De que es rebelde esta humanidad no hay duda. Después de fuertes castigos que aniquilan por los menos dos terceras partes de la humanidad, se describe su rebeldía que continúa.

Apocalipsis 9

20 El resto de la humanidad, los que no murieron a causa de estas plagas, tampoco se arrepintieron de sus malas acciones ni dejaron de adorar a los demonios y a los ídolos de oro, plata, bronce, piedra y madera, los cuales no pueden ver ni oír ni caminar. 21 Tampoco se arrepintieron de sus asesinatos ni de sus artes mágicas, inmoralidad sexual y robos.
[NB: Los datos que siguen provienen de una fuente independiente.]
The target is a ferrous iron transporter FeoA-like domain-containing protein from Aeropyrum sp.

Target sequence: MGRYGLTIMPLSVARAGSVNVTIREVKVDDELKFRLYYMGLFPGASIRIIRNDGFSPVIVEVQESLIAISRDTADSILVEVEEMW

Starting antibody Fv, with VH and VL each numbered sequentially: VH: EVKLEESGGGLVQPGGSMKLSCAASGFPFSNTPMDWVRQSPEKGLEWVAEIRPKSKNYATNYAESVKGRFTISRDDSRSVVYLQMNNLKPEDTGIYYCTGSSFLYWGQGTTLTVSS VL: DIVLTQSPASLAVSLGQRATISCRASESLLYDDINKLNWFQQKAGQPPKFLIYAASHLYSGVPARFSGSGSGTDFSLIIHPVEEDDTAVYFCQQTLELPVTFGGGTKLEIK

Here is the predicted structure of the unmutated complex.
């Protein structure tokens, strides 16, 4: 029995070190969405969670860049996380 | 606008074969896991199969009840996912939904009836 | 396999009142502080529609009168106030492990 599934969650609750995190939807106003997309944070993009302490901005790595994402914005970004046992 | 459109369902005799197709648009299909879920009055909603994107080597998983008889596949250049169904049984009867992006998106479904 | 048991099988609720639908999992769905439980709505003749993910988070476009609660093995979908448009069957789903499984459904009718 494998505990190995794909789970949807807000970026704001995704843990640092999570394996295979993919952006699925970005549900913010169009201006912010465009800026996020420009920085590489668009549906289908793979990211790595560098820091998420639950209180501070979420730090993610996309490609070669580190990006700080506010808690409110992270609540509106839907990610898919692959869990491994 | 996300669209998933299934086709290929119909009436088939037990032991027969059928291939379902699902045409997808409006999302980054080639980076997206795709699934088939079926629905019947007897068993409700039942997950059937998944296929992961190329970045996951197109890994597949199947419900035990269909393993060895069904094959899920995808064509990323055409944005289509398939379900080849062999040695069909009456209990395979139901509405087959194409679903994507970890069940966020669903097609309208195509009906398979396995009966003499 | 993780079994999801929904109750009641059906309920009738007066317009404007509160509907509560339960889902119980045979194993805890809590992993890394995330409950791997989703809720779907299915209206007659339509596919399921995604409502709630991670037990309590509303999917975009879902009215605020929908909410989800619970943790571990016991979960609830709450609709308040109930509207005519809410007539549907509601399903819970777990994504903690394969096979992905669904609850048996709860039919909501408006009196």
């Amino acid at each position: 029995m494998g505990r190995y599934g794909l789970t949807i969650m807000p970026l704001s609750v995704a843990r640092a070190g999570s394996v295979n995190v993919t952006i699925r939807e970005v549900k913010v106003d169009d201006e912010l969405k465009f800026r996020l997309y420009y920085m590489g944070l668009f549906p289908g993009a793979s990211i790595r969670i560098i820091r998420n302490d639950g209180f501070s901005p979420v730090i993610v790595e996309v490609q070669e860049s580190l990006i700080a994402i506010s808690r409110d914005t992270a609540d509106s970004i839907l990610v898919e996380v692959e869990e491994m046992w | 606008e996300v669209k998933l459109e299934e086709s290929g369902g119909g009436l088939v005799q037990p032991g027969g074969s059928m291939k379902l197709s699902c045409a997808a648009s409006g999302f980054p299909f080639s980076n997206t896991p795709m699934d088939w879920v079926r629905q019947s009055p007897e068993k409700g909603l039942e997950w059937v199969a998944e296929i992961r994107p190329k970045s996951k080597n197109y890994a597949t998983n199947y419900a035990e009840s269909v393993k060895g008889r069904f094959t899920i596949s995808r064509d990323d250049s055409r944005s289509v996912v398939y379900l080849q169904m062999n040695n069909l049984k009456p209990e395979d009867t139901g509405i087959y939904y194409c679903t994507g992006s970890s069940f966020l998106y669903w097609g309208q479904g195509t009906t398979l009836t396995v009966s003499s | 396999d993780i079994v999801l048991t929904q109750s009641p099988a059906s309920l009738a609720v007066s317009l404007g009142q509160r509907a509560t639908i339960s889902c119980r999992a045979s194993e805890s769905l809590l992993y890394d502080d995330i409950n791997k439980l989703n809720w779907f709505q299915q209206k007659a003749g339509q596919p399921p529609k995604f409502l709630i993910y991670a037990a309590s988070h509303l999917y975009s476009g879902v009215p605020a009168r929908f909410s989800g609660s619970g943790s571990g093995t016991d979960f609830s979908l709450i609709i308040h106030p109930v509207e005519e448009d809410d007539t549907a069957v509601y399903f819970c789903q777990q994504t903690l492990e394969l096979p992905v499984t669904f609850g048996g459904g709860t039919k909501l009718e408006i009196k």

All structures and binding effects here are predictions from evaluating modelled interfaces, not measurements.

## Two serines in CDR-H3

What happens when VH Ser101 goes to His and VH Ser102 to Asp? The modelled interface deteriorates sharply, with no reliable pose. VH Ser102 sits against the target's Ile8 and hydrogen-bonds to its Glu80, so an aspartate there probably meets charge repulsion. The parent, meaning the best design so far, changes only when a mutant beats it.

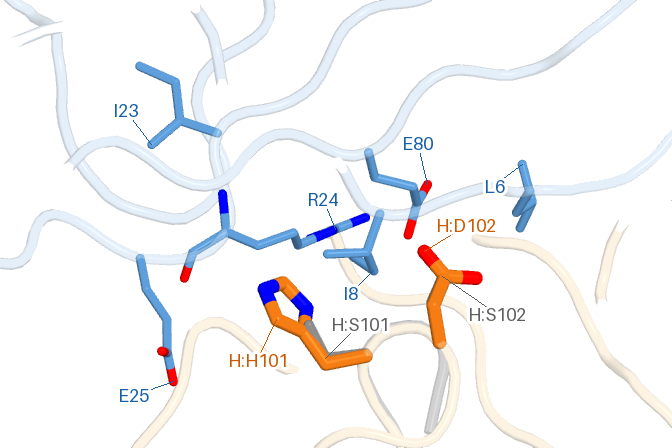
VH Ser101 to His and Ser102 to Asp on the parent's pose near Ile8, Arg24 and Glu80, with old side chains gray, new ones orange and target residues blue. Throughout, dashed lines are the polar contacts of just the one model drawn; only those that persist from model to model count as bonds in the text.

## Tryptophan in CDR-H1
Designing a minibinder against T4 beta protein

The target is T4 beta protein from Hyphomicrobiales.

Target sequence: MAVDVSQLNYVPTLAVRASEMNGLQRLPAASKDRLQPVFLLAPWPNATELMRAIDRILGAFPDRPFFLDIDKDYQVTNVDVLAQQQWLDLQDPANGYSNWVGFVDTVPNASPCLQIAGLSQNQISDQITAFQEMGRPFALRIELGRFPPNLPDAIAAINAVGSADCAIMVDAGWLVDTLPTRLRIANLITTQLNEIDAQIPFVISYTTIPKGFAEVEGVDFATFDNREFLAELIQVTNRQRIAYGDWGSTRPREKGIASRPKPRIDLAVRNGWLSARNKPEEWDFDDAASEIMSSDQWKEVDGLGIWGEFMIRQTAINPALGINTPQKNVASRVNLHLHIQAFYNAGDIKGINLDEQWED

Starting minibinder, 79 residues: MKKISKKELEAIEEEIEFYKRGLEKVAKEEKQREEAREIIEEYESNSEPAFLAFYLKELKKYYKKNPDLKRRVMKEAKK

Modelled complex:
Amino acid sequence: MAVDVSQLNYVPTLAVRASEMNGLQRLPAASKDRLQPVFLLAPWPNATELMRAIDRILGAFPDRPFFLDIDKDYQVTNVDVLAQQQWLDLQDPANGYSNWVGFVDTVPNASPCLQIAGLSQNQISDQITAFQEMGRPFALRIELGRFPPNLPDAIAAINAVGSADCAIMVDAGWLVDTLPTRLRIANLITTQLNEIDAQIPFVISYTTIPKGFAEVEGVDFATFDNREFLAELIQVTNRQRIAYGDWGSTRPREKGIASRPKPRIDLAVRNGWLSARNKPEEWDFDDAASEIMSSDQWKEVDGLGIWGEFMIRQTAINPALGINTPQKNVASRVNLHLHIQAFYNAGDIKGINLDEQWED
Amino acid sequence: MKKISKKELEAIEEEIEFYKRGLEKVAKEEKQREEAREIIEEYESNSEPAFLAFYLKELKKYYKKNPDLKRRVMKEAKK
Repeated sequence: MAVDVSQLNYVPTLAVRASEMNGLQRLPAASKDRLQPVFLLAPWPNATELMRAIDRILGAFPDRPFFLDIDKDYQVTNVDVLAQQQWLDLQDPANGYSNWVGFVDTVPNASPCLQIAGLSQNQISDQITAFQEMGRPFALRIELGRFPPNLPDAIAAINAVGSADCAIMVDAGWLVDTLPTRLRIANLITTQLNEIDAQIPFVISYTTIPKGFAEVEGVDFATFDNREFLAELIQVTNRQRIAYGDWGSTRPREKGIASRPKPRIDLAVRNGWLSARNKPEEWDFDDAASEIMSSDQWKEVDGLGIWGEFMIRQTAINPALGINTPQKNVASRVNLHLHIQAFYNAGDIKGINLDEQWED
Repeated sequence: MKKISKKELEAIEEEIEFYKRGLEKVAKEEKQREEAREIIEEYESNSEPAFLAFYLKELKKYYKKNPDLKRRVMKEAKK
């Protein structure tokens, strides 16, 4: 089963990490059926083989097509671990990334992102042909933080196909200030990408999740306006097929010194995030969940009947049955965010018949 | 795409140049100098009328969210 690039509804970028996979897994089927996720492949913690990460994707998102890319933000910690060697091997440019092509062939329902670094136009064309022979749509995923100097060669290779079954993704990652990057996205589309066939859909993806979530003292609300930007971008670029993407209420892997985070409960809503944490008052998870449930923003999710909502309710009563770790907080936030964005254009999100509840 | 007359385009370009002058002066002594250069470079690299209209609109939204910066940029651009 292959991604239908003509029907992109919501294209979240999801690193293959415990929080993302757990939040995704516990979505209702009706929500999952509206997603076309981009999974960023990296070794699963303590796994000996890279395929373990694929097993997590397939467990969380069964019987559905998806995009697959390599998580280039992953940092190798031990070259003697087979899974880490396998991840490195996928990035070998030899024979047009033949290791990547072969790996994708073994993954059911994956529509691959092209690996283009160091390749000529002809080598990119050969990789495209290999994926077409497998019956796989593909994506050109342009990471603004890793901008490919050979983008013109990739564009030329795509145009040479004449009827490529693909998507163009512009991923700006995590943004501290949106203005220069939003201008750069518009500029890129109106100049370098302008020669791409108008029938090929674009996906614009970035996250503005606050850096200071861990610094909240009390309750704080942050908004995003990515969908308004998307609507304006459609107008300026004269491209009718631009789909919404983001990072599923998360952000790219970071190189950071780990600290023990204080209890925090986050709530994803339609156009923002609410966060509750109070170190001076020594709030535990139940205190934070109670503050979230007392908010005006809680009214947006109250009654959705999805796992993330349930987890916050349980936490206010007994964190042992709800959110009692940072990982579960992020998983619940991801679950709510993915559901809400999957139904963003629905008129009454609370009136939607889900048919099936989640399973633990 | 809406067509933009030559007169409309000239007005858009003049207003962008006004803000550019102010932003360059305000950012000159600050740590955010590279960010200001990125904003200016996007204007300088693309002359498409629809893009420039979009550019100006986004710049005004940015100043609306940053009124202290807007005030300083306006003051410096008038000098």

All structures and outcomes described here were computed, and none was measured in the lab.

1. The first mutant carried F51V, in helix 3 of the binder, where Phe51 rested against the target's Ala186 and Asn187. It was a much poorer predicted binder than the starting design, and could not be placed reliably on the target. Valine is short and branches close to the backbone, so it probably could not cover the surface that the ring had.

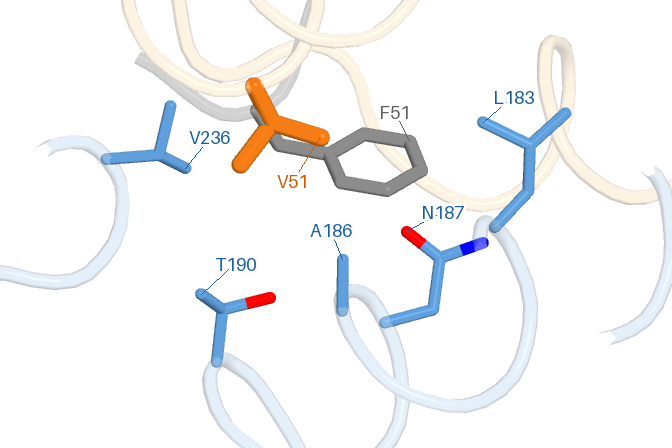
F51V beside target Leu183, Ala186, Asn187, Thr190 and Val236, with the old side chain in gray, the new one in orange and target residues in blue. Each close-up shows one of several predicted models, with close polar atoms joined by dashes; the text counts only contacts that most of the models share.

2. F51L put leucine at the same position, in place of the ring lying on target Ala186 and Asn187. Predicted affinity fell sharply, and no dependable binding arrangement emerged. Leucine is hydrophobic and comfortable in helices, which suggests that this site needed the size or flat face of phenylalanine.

La solemnidad con la que se toma el juicio y castigo de esta humanidad es la misma solemnidad y seriedad con la que debemos comprender la rebeldía. Que triste, que fin tan triste.

Este solemne juicio de Dios termina hasta en el capítulo veinte, como vemos aquí.

Apocalipsis 20

11 Luego vi un gran trono blanco y a alguien que estaba sentado en él. De su presencia huyeron la tierra y el cielo, sin dejar rastro alguno. 12 Vi también a los muertos, grandes y pequeños, de pie delante del trono. Se abrieron unos libros, y luego otro, que es el libro de la vida. Los muertos fueron juzgados según lo que habían hecho, conforme a lo que estaba escrito en los libros. 13 El mar devolvió sus muertos; la muerte y el infierno devolvieron los suyos; y cada uno fue juzgado según lo que había hecho. 14 La muerte y el infierno fueron arrojados al lago de fuego. Este lago de fuego es la muerte segunda. 15 Aquel cuyo nombre no estaba escrito en el libro de la vida era arrojado al lago de fuego.

Hay quienes dudan y se preocupan por saber si este juicio va a ser justo. Muy sencillo, “los muertos fueron juzgados según lo que habían hecho.” No se les juzga por otra cosa, sino “según lo que habían hecho.” Bajo esa norma, todos, incluyéndote a ti e incluyéndome a mi estaríamos condenados, esto es según lo que hemos hecho. Pero hay otro libro, que es el libro de la vida. El tener nuestro nombre escrito allí nos exenta de la muerte de la humanidad rebelde, nos exenta de la muerte segunda.